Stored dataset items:
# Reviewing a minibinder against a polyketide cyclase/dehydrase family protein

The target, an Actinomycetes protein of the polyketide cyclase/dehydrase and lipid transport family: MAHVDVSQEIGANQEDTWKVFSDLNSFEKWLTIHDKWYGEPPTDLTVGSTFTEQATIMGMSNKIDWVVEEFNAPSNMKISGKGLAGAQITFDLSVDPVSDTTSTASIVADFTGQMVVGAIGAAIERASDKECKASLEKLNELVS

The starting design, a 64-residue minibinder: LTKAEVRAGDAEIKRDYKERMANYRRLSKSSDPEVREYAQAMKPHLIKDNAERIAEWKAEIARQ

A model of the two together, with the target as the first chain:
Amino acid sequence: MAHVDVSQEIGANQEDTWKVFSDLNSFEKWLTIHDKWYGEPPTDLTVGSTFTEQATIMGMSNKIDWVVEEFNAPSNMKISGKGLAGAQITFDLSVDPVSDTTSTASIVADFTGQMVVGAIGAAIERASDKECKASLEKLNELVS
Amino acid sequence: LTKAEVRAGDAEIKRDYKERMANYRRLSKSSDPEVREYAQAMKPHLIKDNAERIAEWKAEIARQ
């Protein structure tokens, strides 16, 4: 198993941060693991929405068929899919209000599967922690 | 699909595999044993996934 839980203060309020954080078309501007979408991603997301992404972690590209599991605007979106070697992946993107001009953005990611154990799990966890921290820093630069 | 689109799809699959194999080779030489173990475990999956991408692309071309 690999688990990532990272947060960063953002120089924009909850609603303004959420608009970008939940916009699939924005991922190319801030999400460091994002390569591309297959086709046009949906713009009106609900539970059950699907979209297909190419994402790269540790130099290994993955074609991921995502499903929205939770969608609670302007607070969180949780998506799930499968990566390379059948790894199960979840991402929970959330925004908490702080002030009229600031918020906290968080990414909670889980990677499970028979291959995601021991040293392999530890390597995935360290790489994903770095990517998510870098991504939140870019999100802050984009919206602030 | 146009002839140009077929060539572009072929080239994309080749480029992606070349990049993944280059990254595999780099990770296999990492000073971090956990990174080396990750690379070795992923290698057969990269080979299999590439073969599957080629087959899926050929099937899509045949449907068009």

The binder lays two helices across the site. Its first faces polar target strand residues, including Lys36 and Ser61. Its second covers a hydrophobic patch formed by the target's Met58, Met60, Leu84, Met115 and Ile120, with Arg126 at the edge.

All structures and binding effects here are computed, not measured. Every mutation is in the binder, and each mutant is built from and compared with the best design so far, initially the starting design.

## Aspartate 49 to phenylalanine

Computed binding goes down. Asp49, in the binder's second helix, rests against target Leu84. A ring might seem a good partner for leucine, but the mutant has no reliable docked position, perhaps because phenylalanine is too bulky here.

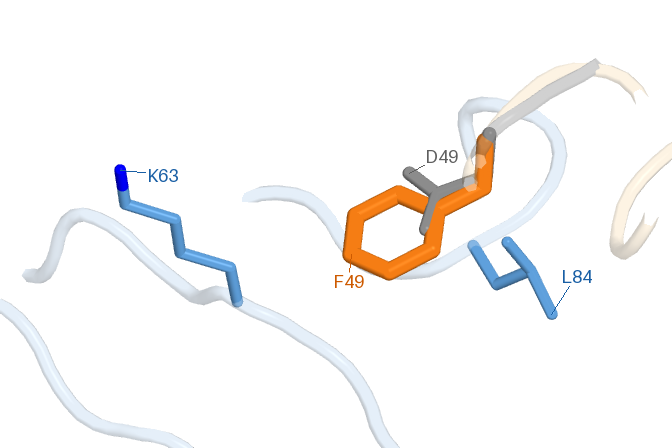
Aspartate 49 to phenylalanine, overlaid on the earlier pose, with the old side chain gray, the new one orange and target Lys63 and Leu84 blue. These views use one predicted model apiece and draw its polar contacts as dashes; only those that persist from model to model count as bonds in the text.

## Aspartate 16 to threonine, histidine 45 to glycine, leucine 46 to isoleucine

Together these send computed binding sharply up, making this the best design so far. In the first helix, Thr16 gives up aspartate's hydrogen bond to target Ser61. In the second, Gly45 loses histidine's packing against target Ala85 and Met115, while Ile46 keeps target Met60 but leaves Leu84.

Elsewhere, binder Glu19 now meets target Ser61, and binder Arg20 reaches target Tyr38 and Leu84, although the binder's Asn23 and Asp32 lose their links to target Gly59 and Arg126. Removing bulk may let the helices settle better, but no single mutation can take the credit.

- [Work to be completed]: None of the pictures should be copied, but every record above must be returned exactly.

- [Written solution]:
# Reviewing a minibinder against a polyketide cyclase/dehydrase family protein

The target, an Actinomycetes protein of the polyketide cyclase/dehydrase and lipid transport family: MAHVDVSQEIGANQEDTWKVFSDLNSFEKWLTIHDKWYGEPPTDLTVGSTFTEQATIMGMSNKIDWVVEEFNAPSNMKISGKGLAGAQITFDLSVDPVSDTTSTASIVADFTGQMVVGAIGAAIERASDKECKASLEKLNELVS

The starting design, a 64-residue minibinder: LTKAEVRAGDAEIKRDYKERMANYRRLSKSSDPEVREYAQAMKPHLIKDNAERIAEWKAEIARQ

A model of the two together, with the target as the first chain:
Amino acid sequence: MAHVDVSQEIGANQEDTWKVFSDLNSFEKWLTIHDKWYGEPPTDLTVGSTFTEQATIMGMSNKIDWVVEEFNAPSNMKISGKGLAGAQITFDLSVDPVSDTTSTASIVADFTGQMVVGAIGAAIERASDKECKASLEKLNELVS
Amino acid sequence: LTKAEVRAGDAEIKRDYKERMANYRRLSKSSDPEVREYAQAMKPHLIKDNAERIAEWKAEIARQ
């Protein structure tokens, strides 16, 4: 198993941060693991929405068929899919209000599967922690 | 699909595999044993996934 839980203060309020954080078309501007979408991603997301992404972690590209599991605007979106070697992946993107001009953005990611154990799990966890921290820093630069 | 689109799809699959194999080779030489173990475990999956991408692309071309 690999688990990532990272947060960063953002120089924009909850609603303004959420608009970008939940916009699939924005991922190319801030999400460091994002390569591309297959086709046009949906713009009106609900539970059950699907979209297909190419994402790269540790130099290994993955074609991921995502499903929205939770969608609670302007607070969180949780998506799930499968990566390379059948790894199960979840991402929970959330925004908490702080002030009229600031918020906290968080990414909670889980990677499970028979291959995601021991040293392999530890390597995935360290790489994903770095990517998510870098991504939140870019999100802050984009919206602030 | 146009002839140009077929060539572009072929080239994309080749480029992606070349990049993944280059990254595999780099990770296999990492000073971090956990990174080396990750690379070795992923290698057969990269080979299999590439073969599957080629087959899926050929099937899509045949449907068009």

The binder lays two helices across the site. Its first faces polar target strand residues, including Lys36 and Ser61. Its second covers a hydrophobic patch formed by the target's Met58, Met60, Leu84, Met115 and Ile120, with Arg126 at the edge.

All structures and binding effects here are computed, not measured. Every mutation is in the binder, and each mutant is built from and compared with the best design so far, initially the starting design.

## Aspartate 49 to phenylalanine

Computed binding goes down. Asp49, in the binder's second helix, rests against target Leu84. A ring might seem a good partner for leucine, but the mutant has no reliable docked position, perhaps because phenylalanine is too bulky here.

Aspartate 49 to phenylalanine, overlaid on the earlier pose, with the old side chain gray, the new one orange and target Lys63 and Leu84 blue. These views use one predicted model apiece and draw its polar contacts as dashes; only those that persist from model to model count as bonds in the text.

## Aspartate 16 to threonine, histidine 45 to glycine, leucine 46 to isoleucine

Together these send computed binding sharply up, making this the best design so far. In the first helix, Thr16 gives up aspartate's hydrogen bond to target Ser61. In the second, Gly45 loses histidine's packing against target Ala85 and Met115, while Ile46 keeps target Met60 but leaves Leu84.

Elsewhere, binder Glu19 now meets target Ser61, and binder Arg20 reaches target Tyr38 and Leu84, although the binder's Asn23 and Asp32 lose their links to target Gly59 and Arg126. Removing bulk may let the helices settle better, but no single mutation can take the credit.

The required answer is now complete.